4. Position your elbows at approximately a 90-degree angle, allowing your forearms to rest comfortably on your desk or armrests. Avoid reaching too far forward or extending your arms too high, as this can strain your shoulder muscles and joints.

5. Ensure your feet are supported either by the floor or a footrest to maintain stability and reduce pressure on your legs and lower back. Avoid crossing or dangling your legs, as this impairs circulation and contributes to discomfort.

At first, none of this will come naturally. In practice, it's easy to get mentally sucked into your work and forget what your body is doing, leaving it to slump back into bad habits. So in the early days at least, you have to make an effort to keep stopping and paying attention to your posture, then adjusting accordingly.

03. Practise mindful sitting

Proper sitting posture is essential. But if ALL you do is sit, you'll still end up in trouble. So it's equally important to incorporate movement and breaks into your routine to prevent stiffness and fatigue.

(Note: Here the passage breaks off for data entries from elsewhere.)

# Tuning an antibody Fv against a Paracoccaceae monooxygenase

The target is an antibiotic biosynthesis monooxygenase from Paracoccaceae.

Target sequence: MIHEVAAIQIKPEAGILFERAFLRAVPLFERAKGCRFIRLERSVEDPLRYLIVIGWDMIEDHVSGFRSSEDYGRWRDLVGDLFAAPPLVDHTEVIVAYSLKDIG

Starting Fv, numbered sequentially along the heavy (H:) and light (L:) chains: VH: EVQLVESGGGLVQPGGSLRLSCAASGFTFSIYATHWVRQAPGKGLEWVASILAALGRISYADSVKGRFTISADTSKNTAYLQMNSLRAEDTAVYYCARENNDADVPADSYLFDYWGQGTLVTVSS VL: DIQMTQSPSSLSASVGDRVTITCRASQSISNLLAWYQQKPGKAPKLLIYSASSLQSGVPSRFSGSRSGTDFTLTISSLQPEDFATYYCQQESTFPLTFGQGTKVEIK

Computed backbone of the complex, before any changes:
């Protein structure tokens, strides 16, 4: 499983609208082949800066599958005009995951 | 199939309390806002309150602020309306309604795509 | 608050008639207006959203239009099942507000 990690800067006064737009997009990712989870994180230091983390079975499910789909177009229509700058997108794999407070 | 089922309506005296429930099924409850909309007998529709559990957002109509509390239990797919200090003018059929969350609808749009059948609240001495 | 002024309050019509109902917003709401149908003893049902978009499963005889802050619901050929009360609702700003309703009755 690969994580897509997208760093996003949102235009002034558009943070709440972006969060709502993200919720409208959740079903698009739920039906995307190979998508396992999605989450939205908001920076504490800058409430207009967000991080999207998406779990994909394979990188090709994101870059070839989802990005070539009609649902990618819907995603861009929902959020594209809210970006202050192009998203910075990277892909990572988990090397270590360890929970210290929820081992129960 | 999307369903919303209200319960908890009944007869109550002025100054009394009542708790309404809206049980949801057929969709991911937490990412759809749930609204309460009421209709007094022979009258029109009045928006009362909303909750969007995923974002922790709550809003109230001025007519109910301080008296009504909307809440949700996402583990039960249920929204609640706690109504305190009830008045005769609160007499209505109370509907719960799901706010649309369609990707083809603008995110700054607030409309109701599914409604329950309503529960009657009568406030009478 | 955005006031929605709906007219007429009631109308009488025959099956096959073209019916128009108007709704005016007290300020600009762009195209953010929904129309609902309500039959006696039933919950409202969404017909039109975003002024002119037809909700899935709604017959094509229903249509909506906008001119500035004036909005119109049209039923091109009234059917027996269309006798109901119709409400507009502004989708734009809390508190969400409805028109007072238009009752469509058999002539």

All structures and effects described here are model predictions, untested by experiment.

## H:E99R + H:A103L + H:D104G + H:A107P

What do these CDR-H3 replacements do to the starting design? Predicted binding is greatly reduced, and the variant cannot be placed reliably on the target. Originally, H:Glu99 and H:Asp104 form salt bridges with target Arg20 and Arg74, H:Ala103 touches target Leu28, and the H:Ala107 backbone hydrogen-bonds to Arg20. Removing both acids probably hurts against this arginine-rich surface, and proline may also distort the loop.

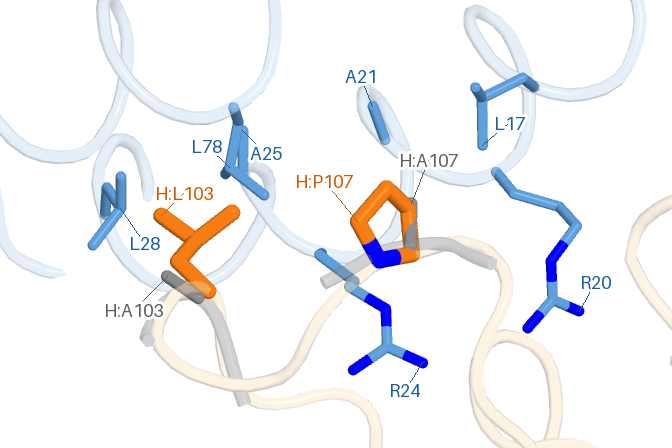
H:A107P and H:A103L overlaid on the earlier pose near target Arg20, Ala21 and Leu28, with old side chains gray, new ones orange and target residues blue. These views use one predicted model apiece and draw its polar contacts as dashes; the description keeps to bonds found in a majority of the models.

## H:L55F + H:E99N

1. Set reminders to stand up, stretch and move around every 30 to 60 minutes. Use breaks as an opportunity to walk, stretch your muscles, or perform simple exercises to counteract the effects of prolonged sitting.

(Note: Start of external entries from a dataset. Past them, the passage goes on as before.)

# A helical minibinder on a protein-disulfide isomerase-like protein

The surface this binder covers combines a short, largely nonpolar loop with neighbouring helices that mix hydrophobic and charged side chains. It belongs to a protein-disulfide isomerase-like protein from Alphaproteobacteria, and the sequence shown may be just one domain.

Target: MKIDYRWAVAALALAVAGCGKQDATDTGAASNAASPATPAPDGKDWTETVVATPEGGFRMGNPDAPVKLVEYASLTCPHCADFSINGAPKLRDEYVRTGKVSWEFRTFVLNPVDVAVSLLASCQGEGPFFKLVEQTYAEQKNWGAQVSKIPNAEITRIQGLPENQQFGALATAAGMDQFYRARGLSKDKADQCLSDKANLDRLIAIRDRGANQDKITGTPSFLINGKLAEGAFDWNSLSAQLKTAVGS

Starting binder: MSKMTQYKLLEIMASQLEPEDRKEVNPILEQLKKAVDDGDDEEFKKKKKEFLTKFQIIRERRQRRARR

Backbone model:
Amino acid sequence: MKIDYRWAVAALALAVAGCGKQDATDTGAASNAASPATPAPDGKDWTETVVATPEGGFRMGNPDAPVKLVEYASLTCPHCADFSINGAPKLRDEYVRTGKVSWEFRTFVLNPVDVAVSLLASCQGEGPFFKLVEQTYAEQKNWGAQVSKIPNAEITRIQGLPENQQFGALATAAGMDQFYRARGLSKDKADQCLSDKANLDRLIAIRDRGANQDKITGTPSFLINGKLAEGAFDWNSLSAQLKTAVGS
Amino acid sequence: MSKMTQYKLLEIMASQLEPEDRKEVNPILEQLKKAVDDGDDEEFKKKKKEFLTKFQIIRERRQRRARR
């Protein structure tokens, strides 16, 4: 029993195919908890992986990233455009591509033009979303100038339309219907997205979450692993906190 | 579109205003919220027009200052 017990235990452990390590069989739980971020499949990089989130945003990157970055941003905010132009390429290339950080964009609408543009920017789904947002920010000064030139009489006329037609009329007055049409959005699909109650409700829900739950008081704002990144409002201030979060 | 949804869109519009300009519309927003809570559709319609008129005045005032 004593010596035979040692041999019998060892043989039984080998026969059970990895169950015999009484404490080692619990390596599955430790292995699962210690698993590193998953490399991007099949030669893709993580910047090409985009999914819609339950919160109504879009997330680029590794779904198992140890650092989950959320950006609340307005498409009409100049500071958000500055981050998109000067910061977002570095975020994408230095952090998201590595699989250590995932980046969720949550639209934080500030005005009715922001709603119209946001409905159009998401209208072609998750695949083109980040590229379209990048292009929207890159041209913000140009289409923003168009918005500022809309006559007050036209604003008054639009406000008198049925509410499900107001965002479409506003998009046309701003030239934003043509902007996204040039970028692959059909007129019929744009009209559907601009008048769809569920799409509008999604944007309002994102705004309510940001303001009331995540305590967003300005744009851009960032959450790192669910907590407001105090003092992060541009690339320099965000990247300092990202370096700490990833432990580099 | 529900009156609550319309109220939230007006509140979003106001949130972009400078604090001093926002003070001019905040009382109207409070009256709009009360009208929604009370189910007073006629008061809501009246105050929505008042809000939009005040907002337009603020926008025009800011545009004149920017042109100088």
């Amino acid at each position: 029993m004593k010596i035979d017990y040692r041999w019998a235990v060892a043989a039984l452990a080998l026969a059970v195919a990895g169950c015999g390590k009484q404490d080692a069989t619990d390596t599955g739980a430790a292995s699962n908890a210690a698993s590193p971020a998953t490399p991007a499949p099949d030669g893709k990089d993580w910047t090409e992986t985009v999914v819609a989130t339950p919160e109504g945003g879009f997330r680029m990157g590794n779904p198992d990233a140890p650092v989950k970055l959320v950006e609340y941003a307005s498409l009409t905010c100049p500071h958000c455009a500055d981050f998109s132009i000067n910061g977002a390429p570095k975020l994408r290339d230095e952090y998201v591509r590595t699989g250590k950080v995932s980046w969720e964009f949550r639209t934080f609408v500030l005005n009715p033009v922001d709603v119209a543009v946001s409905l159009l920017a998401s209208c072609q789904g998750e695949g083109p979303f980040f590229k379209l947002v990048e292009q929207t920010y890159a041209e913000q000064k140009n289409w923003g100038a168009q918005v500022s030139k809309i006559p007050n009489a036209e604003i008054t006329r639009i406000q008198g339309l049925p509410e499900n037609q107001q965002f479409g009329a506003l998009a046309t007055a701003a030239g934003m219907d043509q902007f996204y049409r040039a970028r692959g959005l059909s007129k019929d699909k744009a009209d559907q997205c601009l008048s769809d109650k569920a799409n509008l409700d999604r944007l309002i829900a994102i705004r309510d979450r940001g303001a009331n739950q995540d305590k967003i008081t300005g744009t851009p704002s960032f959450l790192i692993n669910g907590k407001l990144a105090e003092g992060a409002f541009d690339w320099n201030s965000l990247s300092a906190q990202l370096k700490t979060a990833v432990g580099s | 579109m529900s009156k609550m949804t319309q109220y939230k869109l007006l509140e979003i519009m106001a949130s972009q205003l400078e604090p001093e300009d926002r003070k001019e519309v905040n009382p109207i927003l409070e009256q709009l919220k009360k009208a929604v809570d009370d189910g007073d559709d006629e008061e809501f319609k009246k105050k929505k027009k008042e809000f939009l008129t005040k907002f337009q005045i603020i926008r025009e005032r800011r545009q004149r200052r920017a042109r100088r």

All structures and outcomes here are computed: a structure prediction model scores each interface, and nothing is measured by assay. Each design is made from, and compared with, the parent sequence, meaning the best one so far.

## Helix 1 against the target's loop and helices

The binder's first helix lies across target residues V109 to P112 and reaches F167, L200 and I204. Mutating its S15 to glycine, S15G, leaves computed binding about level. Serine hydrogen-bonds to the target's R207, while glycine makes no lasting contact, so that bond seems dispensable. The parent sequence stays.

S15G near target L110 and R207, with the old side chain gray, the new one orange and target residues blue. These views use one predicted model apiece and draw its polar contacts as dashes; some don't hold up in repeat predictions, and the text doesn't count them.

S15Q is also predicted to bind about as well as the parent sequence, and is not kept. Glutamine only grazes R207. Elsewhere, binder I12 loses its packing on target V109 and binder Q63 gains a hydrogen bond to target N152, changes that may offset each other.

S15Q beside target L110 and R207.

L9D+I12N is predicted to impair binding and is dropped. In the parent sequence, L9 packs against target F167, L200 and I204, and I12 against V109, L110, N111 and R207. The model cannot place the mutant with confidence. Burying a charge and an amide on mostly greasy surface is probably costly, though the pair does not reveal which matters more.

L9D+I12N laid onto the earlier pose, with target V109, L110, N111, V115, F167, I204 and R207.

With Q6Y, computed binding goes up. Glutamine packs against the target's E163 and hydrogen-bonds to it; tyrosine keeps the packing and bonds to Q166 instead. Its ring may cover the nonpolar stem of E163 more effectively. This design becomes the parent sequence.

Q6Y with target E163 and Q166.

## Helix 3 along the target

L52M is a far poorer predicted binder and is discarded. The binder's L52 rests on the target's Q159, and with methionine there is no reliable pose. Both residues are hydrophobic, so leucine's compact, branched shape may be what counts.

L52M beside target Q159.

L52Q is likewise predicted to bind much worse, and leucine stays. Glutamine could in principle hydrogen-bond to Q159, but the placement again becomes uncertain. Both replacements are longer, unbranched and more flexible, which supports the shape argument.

If you're a workaholic like me, you'll naturally resist taking breaks, because of a gut feeling they make you less productive. However, that gut feeling is wrong. Breaks help refresh your body and mind, and you'll end up being more creative and achieving more overall. So don't listen to that voice in your head!

2. Implement work techniques such as the 20-20-20 rule, which involves looking away from your screen every 20 minutes and focusing on an object 20 feet away for 20 seconds. This reduces eye strain and helps your eye muscles relax.

Woman using laptop on standing desk
Woman using laptop on standing desk

3. Pay attention to signs of discomfort or fatigue and adjust your sitting position accordingly. These aches and pains are warnings your body is giving you, so don't just "power through" like you would if you were running a marathon. Listen to what your body is telling you.

4. Experiment. Everyone is different. Many of us are born with, or develop, medical anomalies that don't show up on a scan until it's too late. So along with following the general principles of siting properly, experiment with different chair adjustments, cushions or supportive accessories to find what works best for your body. Consider using a standing desk so you switch between sitting and standing.

04. Stay the course

Ultimately, mastering the art of sitting on an office chair is a journey that requires mindfulness, patience and commitment. By implementing ergonomic principles and practising mindful sitting habits, you can create a workspace that promotes comfort, productivity and long-term well-being.

Beyond that, making small adjustments, day after day, can make a significant difference in how you feel. So invest in your health by prioritising proper sitting posture. Your body will thank you for it.